Mittelbach Translation

how does one say "happy birthday" to a life form
brought forth from an aerosol with the word "reddi" on the can?
or is it more of a question of knowing, rather than saying?
do we (I) ask these questions already knowing the answer?
we (I) do
we and I do because of the tenacity shown by both John Ritte(r)
and Ed Asner (postmortem)
Ed's speech at the Lynyrd Skynyrd memorial was weak
like mary when she bought the wrong gift and freaked out
GIRLS LEARN BY CRYING is the message and the message is wrong
we (I) have known this
since the time we (I) went to the dairy section of Vons
and sucked the nitrous out of about 12 cans of whipped cream
and stumbled through the Hartz (toxic) pet supplies
toward the cash register
to get that precious pack of Winstons
so the we (I) could look contemplative and smart
when wishing you a happy birthday!

Happy birthday, Stella! Use nitrous oxide!

Thursday, April 07, 2011

Coal Tar Oxidized with Nitric Acid (from ammonia)

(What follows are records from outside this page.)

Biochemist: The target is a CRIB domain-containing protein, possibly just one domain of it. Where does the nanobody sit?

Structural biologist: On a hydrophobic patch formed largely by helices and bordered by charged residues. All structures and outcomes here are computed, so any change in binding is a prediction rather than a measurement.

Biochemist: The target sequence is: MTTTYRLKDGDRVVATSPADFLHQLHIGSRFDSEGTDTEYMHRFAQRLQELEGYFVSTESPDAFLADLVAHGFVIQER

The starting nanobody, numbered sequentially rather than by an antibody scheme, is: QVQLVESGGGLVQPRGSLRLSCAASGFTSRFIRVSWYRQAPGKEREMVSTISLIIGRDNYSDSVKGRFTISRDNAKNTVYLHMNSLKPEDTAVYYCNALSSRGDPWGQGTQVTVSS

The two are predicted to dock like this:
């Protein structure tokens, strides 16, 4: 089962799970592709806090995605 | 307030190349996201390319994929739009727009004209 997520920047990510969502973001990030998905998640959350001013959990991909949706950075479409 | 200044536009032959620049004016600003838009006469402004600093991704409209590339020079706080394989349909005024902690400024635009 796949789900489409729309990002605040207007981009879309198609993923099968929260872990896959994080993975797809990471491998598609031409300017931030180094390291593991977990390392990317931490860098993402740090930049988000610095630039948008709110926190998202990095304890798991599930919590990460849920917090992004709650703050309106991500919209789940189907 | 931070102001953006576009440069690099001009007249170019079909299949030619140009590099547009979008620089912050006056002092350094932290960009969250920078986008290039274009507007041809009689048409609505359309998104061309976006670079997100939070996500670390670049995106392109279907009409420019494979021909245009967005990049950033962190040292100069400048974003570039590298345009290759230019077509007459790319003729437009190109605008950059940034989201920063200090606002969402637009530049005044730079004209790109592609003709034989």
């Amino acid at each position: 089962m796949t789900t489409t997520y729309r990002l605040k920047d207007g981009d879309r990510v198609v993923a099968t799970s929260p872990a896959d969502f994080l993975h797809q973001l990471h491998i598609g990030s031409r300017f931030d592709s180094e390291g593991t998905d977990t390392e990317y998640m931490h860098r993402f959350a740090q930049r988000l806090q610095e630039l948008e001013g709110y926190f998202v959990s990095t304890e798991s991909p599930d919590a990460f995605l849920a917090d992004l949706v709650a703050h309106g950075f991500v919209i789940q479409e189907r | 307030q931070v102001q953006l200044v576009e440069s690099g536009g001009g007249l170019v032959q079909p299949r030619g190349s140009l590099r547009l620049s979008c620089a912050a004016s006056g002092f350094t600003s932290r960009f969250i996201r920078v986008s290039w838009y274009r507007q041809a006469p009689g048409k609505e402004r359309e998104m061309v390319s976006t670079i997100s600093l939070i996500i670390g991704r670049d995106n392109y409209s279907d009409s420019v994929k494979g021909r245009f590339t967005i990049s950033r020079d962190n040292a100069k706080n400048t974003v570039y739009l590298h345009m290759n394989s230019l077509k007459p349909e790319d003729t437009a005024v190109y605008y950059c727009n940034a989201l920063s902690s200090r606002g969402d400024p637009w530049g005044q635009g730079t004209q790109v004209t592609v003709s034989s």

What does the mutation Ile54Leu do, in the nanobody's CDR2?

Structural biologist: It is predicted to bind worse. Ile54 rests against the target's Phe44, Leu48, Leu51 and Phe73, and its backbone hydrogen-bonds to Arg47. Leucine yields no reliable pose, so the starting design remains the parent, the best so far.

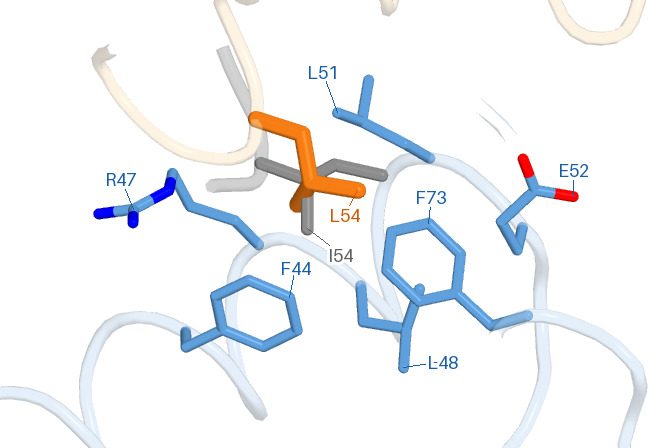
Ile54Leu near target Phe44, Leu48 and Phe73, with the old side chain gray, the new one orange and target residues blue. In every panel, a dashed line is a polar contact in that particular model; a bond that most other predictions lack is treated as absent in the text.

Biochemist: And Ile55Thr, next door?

I keep reading your posts from McMurdo Station
about your stupid plan to name penguins
after your favorite post apocalyptic science fiction authors

I print out each email, tweet, and blog post
(so much for the paperless future!)
and use a Scotch® Permanent Glue Stick
to create kind of a scrapbook of your thought patterns
that I can show to you when you come back to me

but for now I am content to wait here
with the knowledge that you still believe
that distance is some sort of buffer zone
and that I will somehow find forgiveness in my heart
after seeing that photograph of you
a sardine in each hand
sandwiched between Peter Watts and Nevil Shute

Use words like "archivist" when talking to authors. You smell like a library!

Tuesday, April 05, 2011

Carson, California

it really felt good
when I found out
you boxed me in
on purpose
I never considered myself
overtly suicidal
but you were there enough
to get the gist

but now I wake up in Carson
and I just have to say
fuck you for saving me
what kind of monster
would extract a man from hell
and yank certainty away?
so please get into your car
and drive into a wall

Helping people feels good. For the helper!

Monday, April 04, 2011

Borage Seed Oil II, pt. III

so you killed a tree
borage seed oil II, pt. III
you stung a bee, oh

the tables have turned
use the word "the" and then "then"
(then the) tables turned

oh, how you hurt me
borage seed oil II, pt. III
made you sting a bee

The California Black Bear wears a man-suit! Bears everywhere!

Sunday, April 03, 2011

Borage Seed Oil II, pt. II

on Sunday mornings we sweep up the bottles on 3rd street
some shattered, some intact
all empty
the familiar yellow labels with bold black lettering:
Borage Seed Oil II, pt. II
say what you want about the drinkers
just let us do our job
it is a weekly routine, now
one block of the city is claimed
for a few hours before Sunday's dawn
we let them have their ritual or whatever it is
because it never works to fight them
and cleaning up some bottles is nothing
compared to the alternative

Memorize two numbers today, six and seven!

Friday, April 01, 2011

Hückel Criteria

There once was a belt with a buckle
That tightened your waist with a chuckle
The mirth of containment
Along with the pain meant
Criteria was met for Hückel

You seem extraordinarily stable! Why the fishy smell?